*** Opening of Data ***
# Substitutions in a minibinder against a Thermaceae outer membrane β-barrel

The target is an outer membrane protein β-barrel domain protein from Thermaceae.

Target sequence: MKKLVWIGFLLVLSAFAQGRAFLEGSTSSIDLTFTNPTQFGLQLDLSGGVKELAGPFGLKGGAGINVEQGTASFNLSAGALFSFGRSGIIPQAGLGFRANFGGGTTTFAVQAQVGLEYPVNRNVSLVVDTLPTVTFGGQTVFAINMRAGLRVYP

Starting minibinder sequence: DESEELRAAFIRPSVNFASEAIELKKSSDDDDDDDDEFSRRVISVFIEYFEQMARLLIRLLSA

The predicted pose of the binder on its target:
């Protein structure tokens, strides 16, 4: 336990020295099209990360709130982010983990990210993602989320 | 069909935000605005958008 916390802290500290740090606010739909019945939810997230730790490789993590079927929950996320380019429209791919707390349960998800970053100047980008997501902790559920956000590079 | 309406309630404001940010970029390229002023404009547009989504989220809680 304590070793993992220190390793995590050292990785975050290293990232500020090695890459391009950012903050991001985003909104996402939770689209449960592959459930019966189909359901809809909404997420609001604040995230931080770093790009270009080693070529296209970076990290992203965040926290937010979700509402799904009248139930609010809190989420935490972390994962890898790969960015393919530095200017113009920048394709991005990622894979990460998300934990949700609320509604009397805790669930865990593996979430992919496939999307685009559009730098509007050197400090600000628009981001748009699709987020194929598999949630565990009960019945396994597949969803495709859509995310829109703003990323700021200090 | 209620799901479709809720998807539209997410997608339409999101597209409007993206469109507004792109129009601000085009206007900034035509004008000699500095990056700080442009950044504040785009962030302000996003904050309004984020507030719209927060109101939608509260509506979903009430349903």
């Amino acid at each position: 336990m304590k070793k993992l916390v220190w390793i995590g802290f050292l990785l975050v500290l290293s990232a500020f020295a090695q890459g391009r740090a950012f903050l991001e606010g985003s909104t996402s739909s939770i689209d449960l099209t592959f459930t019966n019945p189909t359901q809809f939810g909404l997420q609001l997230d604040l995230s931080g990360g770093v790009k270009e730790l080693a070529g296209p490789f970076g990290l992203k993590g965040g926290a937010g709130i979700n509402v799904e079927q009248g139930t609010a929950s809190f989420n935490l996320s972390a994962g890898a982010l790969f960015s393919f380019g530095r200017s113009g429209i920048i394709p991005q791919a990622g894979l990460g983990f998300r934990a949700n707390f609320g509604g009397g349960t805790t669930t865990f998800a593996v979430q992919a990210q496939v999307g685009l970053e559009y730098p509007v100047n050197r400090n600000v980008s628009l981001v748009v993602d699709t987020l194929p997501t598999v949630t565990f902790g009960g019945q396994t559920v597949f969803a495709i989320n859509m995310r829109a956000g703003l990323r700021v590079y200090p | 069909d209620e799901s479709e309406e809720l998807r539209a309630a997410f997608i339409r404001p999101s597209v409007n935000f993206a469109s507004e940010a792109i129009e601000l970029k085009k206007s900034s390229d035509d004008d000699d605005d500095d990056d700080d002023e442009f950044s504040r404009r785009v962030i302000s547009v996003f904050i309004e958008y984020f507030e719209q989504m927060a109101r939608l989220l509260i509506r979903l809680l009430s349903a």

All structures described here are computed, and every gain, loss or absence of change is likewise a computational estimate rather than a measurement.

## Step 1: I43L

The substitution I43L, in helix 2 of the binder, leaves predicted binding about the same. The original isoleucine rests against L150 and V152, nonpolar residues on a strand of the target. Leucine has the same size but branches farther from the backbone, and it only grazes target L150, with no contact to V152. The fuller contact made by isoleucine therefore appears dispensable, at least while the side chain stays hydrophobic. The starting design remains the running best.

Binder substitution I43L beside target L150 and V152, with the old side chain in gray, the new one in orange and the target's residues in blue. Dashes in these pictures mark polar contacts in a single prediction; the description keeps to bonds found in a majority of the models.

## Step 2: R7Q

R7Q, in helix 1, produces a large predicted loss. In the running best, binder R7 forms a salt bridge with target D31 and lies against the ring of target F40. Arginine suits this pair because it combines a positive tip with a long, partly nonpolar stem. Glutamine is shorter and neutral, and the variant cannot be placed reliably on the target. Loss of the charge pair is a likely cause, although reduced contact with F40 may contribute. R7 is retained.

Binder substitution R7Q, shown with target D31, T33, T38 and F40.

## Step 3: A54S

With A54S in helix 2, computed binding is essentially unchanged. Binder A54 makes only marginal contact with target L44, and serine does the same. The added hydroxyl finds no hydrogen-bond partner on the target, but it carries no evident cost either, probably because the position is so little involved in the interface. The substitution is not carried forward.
*** Close of Data ***
Precisely reproduce the lines of the entries, beginning at the first and ending at the one containing "The predicted pose". Add nothing.

*Task response*.
# Substitutions in a minibinder against a Thermaceae outer membrane β-barrel

The target is an outer membrane protein β-barrel domain protein from Thermaceae.

Target sequence: MKKLVWIGFLLVLSAFAQGRAFLEGSTSSIDLTFTNPTQFGLQLDLSGGVKELAGPFGLKGGAGINVEQGTASFNLSAGALFSFGRSGIIPQAGLGFRANFGGGTTTFAVQAQVGLEYPVNRNVSLVVDTLPTVTFGGQTVFAINMRAGLRVYP

Starting minibinder sequence: DESEELRAAFIRPSVNFASEAIELKKSSDDDDDDDDEFSRRVISVFIEYFEQMARLLIRLLSA

The predicted pose of the binder on its target:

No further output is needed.